▶ [Task description]: In how many lines of the records below does the word "complex" appear? Reply with the number only.

▬▬▬▬▬▬

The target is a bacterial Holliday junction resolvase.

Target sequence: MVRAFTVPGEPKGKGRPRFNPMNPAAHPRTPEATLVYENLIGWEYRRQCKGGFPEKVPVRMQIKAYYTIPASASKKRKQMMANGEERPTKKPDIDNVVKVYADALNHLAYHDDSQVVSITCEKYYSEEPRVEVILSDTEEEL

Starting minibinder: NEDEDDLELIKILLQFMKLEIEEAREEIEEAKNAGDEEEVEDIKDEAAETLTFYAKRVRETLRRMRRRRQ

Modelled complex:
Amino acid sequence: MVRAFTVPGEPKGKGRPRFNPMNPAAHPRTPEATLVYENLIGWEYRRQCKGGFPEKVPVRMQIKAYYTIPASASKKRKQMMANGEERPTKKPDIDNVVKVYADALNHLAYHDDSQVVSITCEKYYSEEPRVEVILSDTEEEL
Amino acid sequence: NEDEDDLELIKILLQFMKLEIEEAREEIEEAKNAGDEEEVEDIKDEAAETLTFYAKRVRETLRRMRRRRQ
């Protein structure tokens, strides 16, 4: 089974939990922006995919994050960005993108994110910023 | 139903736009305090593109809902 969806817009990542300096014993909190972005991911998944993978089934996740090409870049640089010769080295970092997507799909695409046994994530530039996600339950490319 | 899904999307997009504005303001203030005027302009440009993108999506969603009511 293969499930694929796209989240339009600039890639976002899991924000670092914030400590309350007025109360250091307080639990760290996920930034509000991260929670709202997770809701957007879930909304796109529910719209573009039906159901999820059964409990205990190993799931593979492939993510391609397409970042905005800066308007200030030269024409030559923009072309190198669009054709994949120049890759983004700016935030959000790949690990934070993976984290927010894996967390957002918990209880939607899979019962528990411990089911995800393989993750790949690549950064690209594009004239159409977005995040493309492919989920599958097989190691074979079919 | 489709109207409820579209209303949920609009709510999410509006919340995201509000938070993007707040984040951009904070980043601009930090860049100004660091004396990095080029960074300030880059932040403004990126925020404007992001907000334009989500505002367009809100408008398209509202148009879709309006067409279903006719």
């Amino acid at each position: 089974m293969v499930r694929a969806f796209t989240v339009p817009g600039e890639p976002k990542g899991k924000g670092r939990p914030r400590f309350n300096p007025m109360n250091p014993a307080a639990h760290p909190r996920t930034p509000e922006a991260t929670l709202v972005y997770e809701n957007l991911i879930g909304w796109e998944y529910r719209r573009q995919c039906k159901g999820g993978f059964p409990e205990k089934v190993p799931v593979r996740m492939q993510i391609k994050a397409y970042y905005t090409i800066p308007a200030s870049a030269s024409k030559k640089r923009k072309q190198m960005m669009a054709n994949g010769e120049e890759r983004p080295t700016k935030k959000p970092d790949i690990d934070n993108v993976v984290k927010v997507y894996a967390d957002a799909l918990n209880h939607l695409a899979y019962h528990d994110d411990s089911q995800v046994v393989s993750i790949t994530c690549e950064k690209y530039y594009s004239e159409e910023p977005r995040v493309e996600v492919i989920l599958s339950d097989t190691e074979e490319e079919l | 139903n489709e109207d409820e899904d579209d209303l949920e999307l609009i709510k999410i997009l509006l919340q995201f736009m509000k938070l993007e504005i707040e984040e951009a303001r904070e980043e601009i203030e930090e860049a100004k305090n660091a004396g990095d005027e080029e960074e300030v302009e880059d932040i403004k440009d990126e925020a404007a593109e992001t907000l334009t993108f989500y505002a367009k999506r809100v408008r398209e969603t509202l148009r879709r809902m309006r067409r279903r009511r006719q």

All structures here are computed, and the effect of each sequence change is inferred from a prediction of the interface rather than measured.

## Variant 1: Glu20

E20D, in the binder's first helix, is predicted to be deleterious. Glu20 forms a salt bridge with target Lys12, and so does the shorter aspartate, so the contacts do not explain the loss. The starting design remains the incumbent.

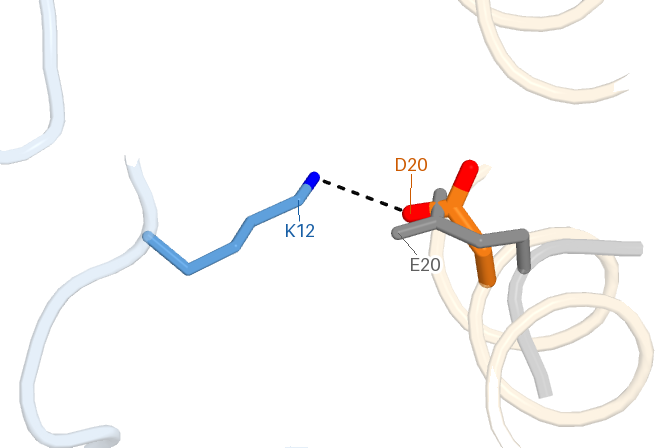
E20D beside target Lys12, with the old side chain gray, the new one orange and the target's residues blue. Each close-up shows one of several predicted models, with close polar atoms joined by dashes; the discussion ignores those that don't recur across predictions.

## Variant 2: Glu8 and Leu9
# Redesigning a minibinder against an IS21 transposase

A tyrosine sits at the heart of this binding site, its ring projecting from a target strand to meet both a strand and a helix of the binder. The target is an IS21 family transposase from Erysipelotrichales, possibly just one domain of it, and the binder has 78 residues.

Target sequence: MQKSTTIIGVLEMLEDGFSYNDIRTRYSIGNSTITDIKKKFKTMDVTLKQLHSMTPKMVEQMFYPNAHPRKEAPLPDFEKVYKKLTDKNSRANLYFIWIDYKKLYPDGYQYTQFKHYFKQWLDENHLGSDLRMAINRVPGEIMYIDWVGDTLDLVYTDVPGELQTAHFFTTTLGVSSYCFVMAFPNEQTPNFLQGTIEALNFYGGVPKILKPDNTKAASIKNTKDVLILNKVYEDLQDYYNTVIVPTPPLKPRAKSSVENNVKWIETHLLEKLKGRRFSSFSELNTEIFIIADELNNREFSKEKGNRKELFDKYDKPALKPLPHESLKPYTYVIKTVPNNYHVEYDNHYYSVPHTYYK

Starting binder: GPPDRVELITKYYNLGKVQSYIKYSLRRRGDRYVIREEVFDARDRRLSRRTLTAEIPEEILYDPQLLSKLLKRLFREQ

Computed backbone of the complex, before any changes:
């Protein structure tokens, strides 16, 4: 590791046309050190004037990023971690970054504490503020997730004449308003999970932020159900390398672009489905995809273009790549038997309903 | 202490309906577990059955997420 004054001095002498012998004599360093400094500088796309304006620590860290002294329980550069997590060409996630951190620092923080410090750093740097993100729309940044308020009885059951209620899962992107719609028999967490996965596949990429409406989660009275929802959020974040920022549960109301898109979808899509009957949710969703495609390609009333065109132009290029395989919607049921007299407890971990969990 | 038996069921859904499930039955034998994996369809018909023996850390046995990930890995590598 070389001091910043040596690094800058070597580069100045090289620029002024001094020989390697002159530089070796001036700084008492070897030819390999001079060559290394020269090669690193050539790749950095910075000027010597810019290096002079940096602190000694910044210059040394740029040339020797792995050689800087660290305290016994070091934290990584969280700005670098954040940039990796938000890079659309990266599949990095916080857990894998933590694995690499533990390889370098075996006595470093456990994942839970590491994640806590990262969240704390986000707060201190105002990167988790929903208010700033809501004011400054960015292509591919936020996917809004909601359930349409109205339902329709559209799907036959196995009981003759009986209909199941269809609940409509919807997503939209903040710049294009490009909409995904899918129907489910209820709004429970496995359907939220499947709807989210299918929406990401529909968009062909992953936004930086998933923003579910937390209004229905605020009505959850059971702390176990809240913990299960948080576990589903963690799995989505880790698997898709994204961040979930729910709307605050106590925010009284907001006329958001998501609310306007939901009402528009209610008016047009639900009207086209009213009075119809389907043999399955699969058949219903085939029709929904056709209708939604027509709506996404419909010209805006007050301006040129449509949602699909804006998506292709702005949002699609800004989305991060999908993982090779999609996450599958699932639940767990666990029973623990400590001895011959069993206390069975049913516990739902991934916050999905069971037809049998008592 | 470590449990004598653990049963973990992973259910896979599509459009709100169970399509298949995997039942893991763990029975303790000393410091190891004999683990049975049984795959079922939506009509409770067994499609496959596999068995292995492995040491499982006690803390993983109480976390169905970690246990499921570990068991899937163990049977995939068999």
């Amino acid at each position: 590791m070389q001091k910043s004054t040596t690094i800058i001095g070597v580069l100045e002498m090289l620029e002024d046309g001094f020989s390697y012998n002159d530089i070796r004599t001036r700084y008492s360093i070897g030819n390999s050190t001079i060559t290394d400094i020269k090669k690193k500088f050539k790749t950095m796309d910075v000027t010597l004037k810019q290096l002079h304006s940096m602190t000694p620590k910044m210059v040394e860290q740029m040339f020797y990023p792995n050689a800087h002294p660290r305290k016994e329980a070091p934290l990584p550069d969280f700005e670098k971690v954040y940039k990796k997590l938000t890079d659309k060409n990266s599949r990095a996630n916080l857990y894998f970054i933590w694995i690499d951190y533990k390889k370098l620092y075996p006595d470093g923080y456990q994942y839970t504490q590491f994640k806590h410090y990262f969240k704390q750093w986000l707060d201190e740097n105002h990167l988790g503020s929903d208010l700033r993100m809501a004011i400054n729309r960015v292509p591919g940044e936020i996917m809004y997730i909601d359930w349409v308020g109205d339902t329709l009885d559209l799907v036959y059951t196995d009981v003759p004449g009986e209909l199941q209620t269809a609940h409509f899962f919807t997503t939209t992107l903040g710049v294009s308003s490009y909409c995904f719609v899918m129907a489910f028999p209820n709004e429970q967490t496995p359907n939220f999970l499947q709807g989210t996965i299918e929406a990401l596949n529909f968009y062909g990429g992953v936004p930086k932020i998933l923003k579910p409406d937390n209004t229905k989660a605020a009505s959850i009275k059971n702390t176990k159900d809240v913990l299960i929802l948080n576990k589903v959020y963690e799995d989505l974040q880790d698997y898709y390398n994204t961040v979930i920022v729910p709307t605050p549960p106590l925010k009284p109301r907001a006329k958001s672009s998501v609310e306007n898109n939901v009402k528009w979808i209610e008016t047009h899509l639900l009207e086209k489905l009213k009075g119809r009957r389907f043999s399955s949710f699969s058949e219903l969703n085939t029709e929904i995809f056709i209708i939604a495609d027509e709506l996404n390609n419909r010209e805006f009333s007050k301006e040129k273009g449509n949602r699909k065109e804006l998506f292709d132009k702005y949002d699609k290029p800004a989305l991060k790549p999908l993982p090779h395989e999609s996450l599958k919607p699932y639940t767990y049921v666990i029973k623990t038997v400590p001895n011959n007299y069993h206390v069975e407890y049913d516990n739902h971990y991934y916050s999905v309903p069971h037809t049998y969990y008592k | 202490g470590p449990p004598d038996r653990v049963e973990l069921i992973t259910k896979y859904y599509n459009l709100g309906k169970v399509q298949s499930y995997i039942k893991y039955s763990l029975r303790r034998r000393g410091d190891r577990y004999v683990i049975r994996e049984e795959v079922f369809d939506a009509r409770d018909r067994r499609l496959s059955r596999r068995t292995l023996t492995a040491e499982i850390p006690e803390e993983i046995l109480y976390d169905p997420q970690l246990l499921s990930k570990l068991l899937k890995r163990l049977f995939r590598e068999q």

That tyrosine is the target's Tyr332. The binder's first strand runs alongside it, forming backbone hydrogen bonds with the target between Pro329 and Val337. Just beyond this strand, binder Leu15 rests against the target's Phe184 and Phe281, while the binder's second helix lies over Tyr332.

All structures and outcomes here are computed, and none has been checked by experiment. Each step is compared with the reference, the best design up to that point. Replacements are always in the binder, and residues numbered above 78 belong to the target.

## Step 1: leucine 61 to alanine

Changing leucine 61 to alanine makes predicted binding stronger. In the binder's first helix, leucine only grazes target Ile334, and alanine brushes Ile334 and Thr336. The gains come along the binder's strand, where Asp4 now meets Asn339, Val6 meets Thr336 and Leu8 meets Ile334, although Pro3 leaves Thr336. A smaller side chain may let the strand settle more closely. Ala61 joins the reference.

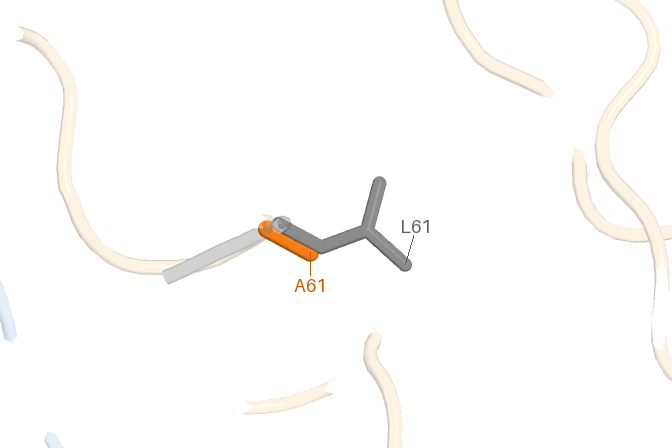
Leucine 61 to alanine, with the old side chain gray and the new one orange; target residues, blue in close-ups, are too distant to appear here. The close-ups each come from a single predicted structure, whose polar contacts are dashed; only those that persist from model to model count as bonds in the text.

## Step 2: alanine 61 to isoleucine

▬▬▬▬▬▬

▶ [Completed exercise]: 2